Now the sharing software for this webinar comes from the UK, and I do have a better feeling about European software writers being a little more polite about hacking up my machine. Still, before I install any sharing software on my machine, or any silly little program, I would want to see a twenty-page dissertation about every single thing that gets changed or overwritten, as well as a binding legal contract that specifies that the uninstall will leave my machine EXACTLY the way it was. My buddy John once had some Colorado tape backup software that overwrote a Windows dll but did not change the file date. Of course they did not restore the old dll on an uninstall. Fortunately the dll was a few bytes longer so he figured out what they did. And yeah, the new dll made some other program not work right.

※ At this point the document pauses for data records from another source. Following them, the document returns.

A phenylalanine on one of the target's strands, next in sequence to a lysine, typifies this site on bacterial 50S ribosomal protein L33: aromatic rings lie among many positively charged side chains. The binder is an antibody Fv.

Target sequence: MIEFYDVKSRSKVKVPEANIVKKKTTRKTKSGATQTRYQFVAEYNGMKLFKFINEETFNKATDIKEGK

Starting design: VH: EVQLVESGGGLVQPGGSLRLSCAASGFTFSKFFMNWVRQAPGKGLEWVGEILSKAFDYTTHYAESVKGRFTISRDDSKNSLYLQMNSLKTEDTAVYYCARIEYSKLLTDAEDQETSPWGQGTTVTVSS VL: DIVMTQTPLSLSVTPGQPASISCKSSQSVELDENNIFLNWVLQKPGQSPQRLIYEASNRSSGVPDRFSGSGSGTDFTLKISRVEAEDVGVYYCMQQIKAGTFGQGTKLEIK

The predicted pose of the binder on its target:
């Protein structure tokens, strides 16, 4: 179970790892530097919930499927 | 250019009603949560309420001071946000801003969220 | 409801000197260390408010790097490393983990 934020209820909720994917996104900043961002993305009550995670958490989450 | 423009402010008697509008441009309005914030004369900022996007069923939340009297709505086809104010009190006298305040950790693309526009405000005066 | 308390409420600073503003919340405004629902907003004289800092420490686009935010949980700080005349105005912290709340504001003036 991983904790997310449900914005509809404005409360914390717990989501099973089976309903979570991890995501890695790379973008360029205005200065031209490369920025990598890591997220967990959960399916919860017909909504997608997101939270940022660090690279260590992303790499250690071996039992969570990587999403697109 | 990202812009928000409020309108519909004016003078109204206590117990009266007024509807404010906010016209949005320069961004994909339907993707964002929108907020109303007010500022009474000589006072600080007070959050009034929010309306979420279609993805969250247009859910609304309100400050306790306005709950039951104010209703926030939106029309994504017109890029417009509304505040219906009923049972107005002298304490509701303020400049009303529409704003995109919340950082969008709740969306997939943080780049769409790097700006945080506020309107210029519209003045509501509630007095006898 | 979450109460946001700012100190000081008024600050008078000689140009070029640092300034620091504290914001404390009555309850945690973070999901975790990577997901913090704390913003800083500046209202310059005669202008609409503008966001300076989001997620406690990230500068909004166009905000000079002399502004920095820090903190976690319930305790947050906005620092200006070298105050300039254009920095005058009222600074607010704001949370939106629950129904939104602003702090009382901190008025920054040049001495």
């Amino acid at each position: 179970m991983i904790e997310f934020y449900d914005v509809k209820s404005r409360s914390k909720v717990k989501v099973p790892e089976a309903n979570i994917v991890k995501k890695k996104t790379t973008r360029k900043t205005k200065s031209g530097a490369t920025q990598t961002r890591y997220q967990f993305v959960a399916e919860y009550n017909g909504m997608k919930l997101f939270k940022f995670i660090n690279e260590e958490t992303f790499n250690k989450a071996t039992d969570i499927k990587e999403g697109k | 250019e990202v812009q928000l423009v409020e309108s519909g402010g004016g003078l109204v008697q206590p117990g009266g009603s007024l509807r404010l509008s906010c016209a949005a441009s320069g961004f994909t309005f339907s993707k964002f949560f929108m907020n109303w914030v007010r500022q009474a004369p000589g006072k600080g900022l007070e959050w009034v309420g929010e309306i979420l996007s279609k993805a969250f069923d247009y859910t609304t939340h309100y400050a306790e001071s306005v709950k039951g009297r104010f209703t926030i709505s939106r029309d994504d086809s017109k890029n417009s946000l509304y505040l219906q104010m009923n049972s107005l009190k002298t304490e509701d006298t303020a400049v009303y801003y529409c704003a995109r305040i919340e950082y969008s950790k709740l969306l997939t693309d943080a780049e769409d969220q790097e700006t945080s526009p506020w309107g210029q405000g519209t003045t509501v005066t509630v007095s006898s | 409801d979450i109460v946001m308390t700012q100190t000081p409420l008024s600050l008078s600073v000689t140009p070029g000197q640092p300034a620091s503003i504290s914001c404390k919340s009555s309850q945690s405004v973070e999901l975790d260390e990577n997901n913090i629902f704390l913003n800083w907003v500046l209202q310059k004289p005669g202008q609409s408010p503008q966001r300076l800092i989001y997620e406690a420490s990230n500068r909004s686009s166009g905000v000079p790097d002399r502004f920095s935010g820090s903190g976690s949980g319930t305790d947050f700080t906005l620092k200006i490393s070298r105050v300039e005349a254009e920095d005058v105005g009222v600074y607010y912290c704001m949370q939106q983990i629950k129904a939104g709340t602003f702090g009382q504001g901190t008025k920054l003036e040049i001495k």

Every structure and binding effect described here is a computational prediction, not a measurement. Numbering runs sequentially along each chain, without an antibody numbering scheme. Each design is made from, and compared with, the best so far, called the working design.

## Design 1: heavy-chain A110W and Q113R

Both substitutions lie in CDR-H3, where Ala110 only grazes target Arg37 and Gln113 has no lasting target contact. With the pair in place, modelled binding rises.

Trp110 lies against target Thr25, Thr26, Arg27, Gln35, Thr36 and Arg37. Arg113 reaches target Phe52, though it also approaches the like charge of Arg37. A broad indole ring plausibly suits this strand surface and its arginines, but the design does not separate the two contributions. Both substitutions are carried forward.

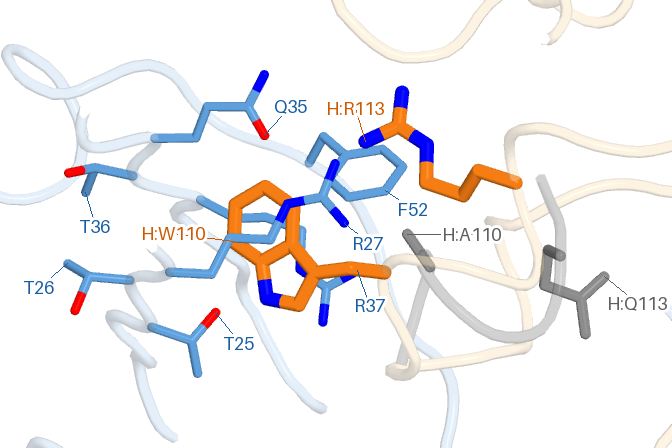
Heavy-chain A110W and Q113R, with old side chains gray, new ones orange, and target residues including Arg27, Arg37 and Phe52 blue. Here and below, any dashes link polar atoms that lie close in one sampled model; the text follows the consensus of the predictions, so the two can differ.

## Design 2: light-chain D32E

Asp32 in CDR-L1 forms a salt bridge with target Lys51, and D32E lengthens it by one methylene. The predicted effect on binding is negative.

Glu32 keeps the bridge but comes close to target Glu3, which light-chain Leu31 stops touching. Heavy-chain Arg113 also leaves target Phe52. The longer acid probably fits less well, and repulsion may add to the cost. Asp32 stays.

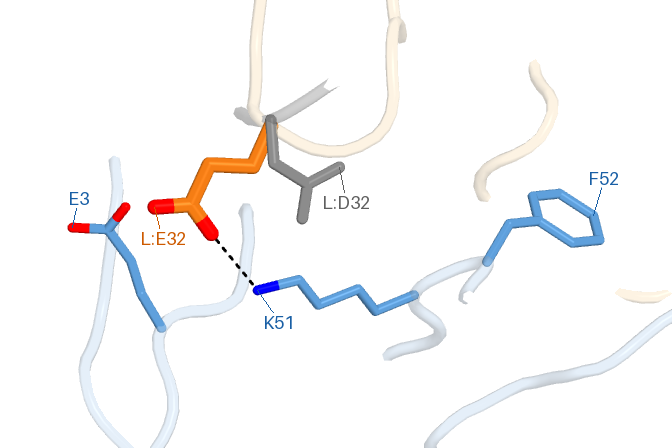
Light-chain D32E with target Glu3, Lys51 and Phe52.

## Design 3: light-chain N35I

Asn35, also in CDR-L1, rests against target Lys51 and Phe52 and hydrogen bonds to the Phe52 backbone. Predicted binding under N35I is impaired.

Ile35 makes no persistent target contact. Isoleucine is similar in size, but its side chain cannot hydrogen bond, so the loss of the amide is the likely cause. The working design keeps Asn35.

No, anything to do with software resembles walking over the Grand Canyon on a tightrope. One little change, one misstep and I have to spend 5 to 10 hours re-installing Windows XP and losing all the settings I have not figured out a way of backing up. I hate the way Microsoft has put registry files in user directors, so you can’t just make a copy …/Paul Rako/ of it anymore, at least not while the system is running. That is one benefit of having two installs on one machine. You can do copies of partition that you are not booting from. This is OK, but I still need to learn how to take an image of both boot partitions so I can recover from the inevitable hard drive crash even though I have both my OS drive(s) and data drive(s) redundant in RAID arrays.
So yeah, I have redundant RAID drives with redundant OS installs and a complete redundant machine. And if I install some software on one of them, good configuration management and that Intel “Copy Exact” philosophy dictates that I should install the software in all four partitions. No thanks. If it corrupts my OS, a 5 to 10 hour reinstall of the OS and all my programs is multiplied by four, so it takes the better part of a week.
So how might a webinar be run without special software? I could see streaming the video and then just taking emails and posting them to a comment or question section of a web page. Heck, I really don’t see why we need real-time participation anyway. Just post a video to a blog the way Brian Dipert does and let the comments fly. I know EDN will be doing audio seminars later this year so lets see how we structure that. Audio is much easier to produce than video but the real-time aspect is a pain. When I was with National Semi we did a web show once in real time and then gave up. Sorry for the long rant on computer installations and software, but do let us know how you feel about installing viewing or sharing software on your box, as well as if you like live seminars or prefer time-decoupled ones.